TASK ITEM
All lines in the records below from the line with "## The helical face and the D81 loop" through the line with "I33V with target F48." are to be given again exactly, both ends included; the pictures are to be left out.

DATA SHOWN

· · · ·

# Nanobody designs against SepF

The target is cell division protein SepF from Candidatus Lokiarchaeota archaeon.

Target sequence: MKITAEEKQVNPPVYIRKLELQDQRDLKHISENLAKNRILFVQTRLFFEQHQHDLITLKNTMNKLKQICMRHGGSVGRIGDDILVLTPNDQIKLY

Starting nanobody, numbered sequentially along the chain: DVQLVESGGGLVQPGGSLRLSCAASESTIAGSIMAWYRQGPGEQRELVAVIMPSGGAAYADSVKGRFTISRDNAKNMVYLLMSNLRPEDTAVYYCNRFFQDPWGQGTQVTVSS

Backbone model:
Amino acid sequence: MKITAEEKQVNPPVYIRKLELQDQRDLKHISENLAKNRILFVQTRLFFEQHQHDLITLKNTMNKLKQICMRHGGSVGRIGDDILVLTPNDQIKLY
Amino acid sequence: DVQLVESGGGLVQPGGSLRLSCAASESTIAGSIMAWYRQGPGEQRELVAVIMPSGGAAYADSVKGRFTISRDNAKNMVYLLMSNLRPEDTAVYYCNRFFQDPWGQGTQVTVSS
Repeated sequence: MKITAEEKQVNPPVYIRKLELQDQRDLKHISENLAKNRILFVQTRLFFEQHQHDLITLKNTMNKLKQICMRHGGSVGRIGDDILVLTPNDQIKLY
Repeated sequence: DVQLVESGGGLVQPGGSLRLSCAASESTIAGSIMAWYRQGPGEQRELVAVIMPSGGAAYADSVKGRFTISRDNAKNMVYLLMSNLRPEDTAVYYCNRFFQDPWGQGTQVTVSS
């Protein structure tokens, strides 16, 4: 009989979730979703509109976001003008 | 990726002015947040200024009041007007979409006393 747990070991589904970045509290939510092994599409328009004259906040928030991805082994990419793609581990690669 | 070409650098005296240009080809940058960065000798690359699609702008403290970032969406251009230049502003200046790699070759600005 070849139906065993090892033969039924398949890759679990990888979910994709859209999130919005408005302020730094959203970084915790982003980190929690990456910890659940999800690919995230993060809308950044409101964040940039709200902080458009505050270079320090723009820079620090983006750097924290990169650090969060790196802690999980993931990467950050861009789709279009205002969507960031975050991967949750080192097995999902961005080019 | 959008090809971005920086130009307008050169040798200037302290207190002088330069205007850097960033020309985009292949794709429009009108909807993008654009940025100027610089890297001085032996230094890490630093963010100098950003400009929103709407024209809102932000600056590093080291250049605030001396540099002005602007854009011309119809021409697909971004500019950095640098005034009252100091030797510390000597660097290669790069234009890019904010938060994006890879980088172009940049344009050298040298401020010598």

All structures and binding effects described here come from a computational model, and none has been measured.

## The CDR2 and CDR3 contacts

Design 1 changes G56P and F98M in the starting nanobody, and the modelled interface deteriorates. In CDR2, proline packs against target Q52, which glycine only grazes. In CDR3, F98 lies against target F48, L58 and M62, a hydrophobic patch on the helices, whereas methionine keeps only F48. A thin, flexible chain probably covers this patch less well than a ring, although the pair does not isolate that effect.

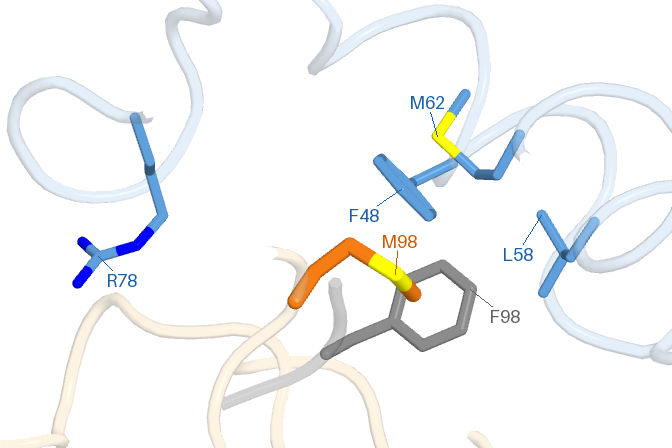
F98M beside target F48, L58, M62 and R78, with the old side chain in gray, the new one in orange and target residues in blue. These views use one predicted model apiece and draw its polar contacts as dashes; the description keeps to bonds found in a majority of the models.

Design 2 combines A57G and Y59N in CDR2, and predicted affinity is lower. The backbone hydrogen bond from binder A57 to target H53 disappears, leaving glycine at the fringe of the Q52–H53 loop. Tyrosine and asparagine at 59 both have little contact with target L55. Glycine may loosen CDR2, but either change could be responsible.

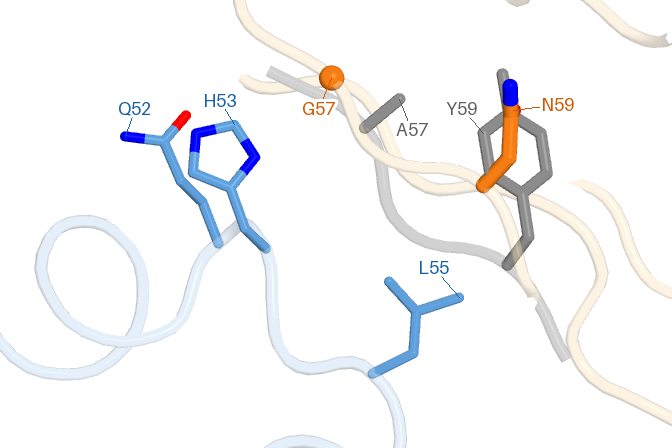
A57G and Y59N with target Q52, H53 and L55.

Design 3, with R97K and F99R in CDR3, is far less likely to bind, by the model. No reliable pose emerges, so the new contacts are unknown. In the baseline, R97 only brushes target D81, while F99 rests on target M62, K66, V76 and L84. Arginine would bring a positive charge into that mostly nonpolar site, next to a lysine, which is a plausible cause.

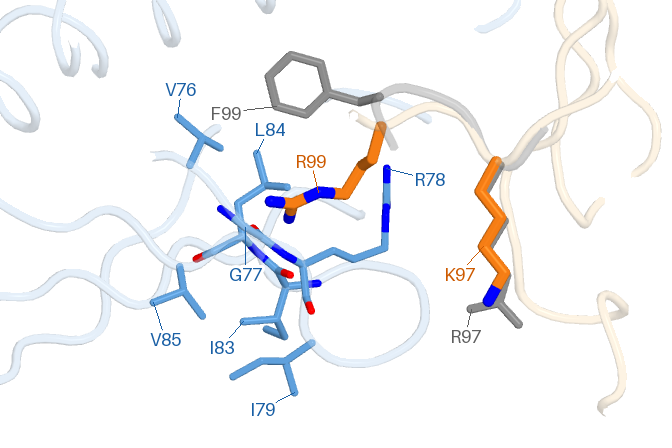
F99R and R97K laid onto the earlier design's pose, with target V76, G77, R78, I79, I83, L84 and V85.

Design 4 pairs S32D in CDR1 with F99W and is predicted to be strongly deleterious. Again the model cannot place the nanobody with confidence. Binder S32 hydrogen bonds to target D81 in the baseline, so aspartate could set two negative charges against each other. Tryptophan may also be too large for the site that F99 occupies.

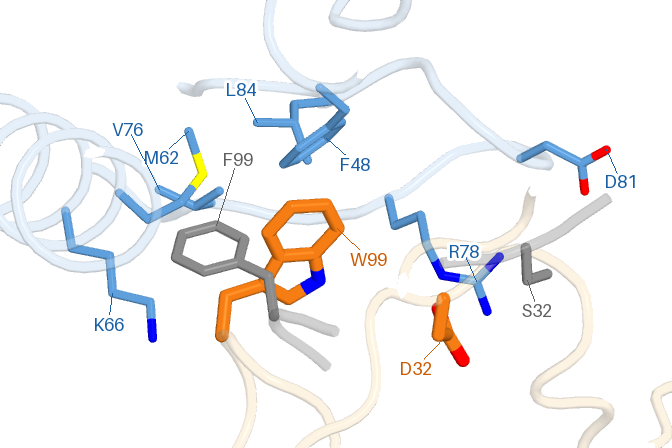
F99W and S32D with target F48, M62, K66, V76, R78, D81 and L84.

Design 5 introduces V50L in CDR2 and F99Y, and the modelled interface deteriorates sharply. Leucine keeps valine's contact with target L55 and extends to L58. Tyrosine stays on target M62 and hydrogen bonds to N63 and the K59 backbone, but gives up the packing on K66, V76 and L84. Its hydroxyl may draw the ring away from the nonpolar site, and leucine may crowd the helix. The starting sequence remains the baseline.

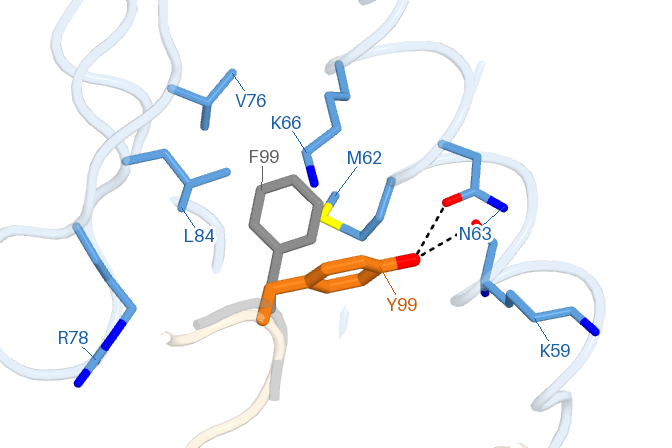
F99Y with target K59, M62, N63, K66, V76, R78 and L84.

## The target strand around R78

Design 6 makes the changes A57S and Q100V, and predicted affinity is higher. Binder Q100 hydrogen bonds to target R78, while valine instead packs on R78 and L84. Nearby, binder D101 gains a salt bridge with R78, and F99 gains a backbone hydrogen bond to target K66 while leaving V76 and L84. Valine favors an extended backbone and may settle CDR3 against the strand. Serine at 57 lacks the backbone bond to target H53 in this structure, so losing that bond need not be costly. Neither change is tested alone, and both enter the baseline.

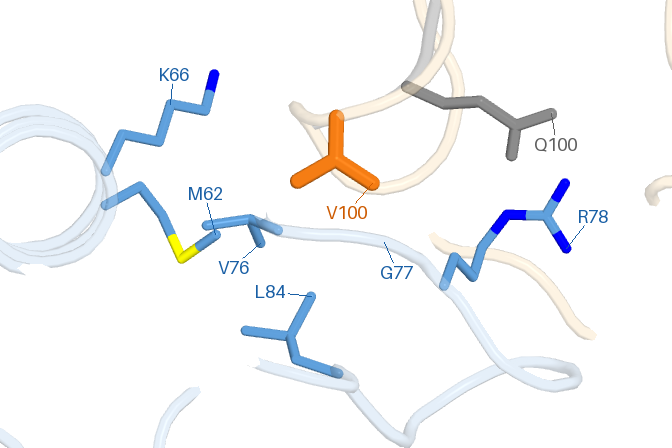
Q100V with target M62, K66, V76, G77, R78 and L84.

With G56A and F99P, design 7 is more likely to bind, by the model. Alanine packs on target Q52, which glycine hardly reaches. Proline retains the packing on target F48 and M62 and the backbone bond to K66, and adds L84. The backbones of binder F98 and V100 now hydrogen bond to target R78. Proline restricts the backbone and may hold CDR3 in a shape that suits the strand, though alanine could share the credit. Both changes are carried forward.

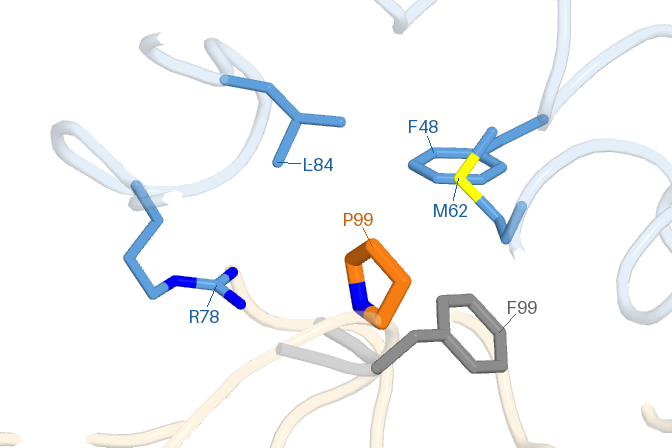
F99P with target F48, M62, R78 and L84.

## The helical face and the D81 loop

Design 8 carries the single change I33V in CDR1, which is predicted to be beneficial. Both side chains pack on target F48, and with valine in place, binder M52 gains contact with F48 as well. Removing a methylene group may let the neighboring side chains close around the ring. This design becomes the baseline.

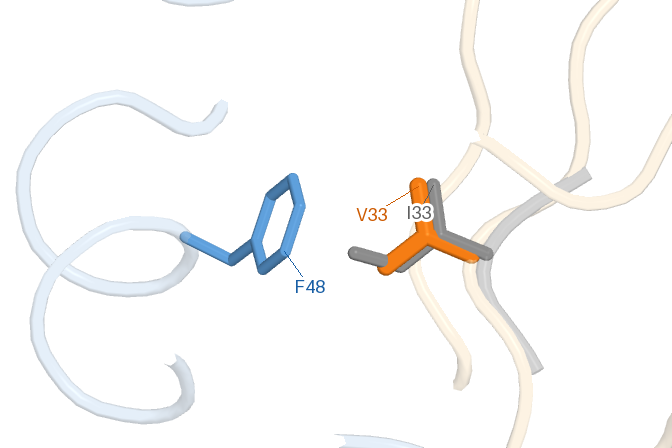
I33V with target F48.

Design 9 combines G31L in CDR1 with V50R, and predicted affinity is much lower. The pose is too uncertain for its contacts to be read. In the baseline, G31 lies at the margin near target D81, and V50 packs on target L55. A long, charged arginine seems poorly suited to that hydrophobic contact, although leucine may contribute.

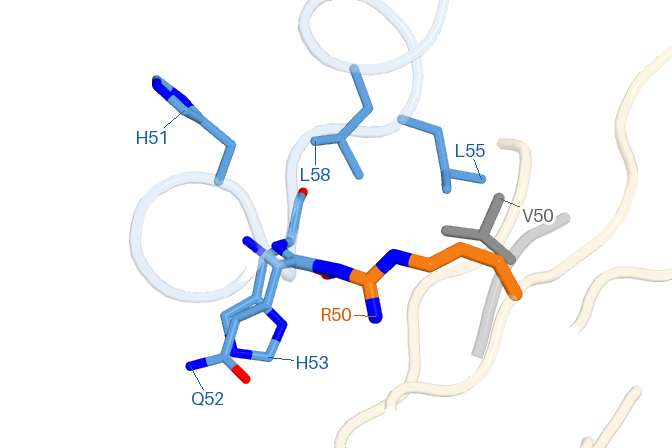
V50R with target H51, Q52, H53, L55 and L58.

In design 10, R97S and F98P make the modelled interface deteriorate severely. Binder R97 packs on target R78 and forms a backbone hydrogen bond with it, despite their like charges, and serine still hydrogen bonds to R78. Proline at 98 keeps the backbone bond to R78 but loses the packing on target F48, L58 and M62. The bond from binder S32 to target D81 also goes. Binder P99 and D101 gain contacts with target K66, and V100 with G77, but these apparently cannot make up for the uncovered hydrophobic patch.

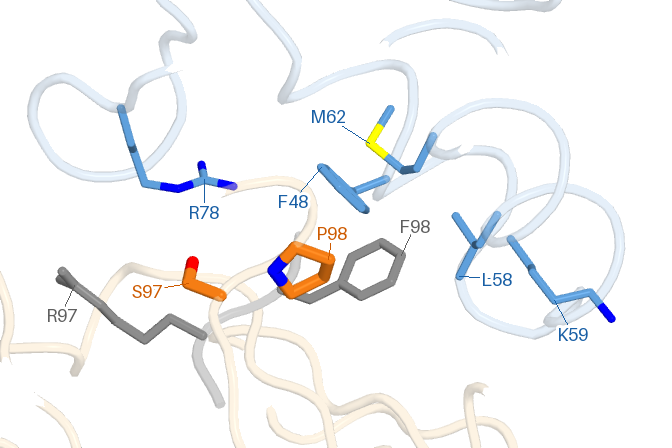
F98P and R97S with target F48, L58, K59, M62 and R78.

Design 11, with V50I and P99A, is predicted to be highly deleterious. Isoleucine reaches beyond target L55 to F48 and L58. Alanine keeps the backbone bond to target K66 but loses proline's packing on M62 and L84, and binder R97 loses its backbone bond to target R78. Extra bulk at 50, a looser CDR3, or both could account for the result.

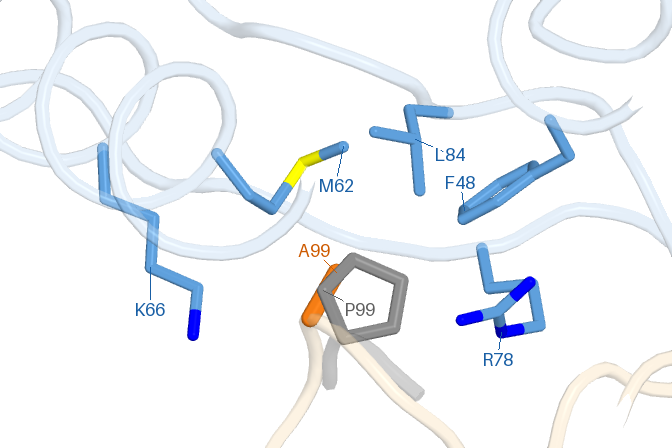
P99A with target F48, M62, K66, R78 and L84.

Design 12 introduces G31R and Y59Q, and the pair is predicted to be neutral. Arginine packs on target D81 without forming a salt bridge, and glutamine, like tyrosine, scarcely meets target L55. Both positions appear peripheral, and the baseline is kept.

· · · ·

ANSWER BELOW
## The helical face and the D81 loop

Design 8 carries the single change I33V in CDR1, which is predicted to be beneficial. Both side chains pack on target F48, and with valine in place, binder M52 gains contact with F48 as well. Removing a methylene group may let the neighboring side chains close around the ring. This design becomes the baseline.

I33V with target F48.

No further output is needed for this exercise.